Dr. Leinenbach’s research work has been focusing on the simulation-assisted development/optimization and microstructure design of structural alloys and metal-matrix composites, mainly for beam-based additive manufacturing and joining applications. Besides, he is interested in the characterization of the influence of advanced processing technologies on the microstructure and properties of complex structural materials.
Dr. Wookjin Lee
wkjinlee at kitech.re.kr
Wookjin Lee received his Bachelor’s and Master’s Degrees from the Pusan National University, Korea and his PhD from the same university in 2012. He worked in Dr. Christian Leinenbach’s group at Empa from 2012 to 2015 as a postdoc. He has been working at KITECH since 2015, and is currently in the position of senior researcher.
Dr. Lee’s research work has been focusing on the following two fields: The first is characterizations of functional and structural materials including metal-matrix composites, shape memory alloys and ferrous materials. The second is material process design using computer-aided engineering simulations using CFD and FEM. Since 2015, he is mainly focusing on the process developments and materials characterizations of the additive manufacturing.

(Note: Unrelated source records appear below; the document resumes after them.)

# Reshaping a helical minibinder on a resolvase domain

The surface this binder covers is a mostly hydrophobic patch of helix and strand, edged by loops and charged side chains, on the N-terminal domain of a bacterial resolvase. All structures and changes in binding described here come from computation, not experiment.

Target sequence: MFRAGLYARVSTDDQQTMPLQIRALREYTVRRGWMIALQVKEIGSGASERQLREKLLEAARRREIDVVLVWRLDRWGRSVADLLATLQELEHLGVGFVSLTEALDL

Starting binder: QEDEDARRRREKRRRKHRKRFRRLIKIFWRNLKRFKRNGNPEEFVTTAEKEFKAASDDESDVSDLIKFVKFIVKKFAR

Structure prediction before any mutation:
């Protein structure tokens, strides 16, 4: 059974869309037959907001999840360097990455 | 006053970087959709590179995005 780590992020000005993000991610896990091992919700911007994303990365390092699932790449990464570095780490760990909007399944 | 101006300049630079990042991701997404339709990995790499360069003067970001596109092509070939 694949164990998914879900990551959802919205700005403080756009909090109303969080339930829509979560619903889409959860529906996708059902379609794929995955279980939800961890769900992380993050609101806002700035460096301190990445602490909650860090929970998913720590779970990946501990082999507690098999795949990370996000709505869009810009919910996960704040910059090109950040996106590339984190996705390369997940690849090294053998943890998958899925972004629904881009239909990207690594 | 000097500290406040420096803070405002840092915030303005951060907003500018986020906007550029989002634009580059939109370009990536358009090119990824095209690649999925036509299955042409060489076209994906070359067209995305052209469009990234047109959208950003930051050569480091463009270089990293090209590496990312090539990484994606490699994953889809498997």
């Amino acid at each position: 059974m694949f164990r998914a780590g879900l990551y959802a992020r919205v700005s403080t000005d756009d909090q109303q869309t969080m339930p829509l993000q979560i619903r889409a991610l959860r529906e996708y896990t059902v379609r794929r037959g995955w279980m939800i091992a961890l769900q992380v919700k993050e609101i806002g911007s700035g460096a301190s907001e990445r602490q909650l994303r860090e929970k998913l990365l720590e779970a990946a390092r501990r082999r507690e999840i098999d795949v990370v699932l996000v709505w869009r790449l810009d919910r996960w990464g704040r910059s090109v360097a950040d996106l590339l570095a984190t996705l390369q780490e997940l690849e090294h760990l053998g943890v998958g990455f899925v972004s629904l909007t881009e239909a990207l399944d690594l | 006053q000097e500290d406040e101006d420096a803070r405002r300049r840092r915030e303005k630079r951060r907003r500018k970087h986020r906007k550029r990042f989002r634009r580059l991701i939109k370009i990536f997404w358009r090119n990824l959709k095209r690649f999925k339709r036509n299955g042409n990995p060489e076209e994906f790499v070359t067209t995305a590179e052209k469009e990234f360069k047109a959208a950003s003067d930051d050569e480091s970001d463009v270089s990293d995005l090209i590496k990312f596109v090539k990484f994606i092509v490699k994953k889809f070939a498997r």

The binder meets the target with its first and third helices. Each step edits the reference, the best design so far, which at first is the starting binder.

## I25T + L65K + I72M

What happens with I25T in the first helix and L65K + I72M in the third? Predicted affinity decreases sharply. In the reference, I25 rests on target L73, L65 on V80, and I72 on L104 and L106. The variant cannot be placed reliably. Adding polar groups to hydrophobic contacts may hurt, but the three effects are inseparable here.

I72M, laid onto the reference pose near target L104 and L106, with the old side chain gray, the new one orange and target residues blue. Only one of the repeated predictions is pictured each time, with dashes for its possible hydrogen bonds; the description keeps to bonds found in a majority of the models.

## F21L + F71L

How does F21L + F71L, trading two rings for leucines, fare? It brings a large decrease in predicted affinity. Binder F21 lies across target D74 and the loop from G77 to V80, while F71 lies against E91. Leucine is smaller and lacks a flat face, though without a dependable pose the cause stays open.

“3D-printing of shape memory alloys – smart manufacturing of smart materials”
Additive manufacturing (3D printing) has established itself in recent years as a useful tool for producing complex geometric components with novel properties and functionalities. At the same time, laser-based additive manufacturing processes offer the possibility of processing new types of metal alloys or composite materials that are difficult or impossible to process with conventional manufacturing processes.
The aim of this cooperation project between the Alloy Design for Advanced Processing Technologies (ADAPT) group at Empa and the Advanced Surface Coatings & Processing group from Korean Institute for Industrial Technology (KITECH) is to develop a cost-effective shape memory alloy (FGL) based on Fe and its processing by means of additive manufacturing as well as the development of new functional, three-dimensional structures that use the unique properties of the SMA and that can only be produced in 3D printing.
First of all, the basic processability of the SMA should be demonstrated using laser-based additive manufacturing processes and its microstructure and thermo-mechanical properties such as pseudo-elasticity and shape memory effect should be characterized depending on the process parameters.
Then novel complex-geometric structures and components are designed on the basis of computer simulations with unusual mechanical properties that cannot be achieved with conventional materials. The component geometries are inspired by potential applications in construction for which these material properties are important (e.g. seismic dampers).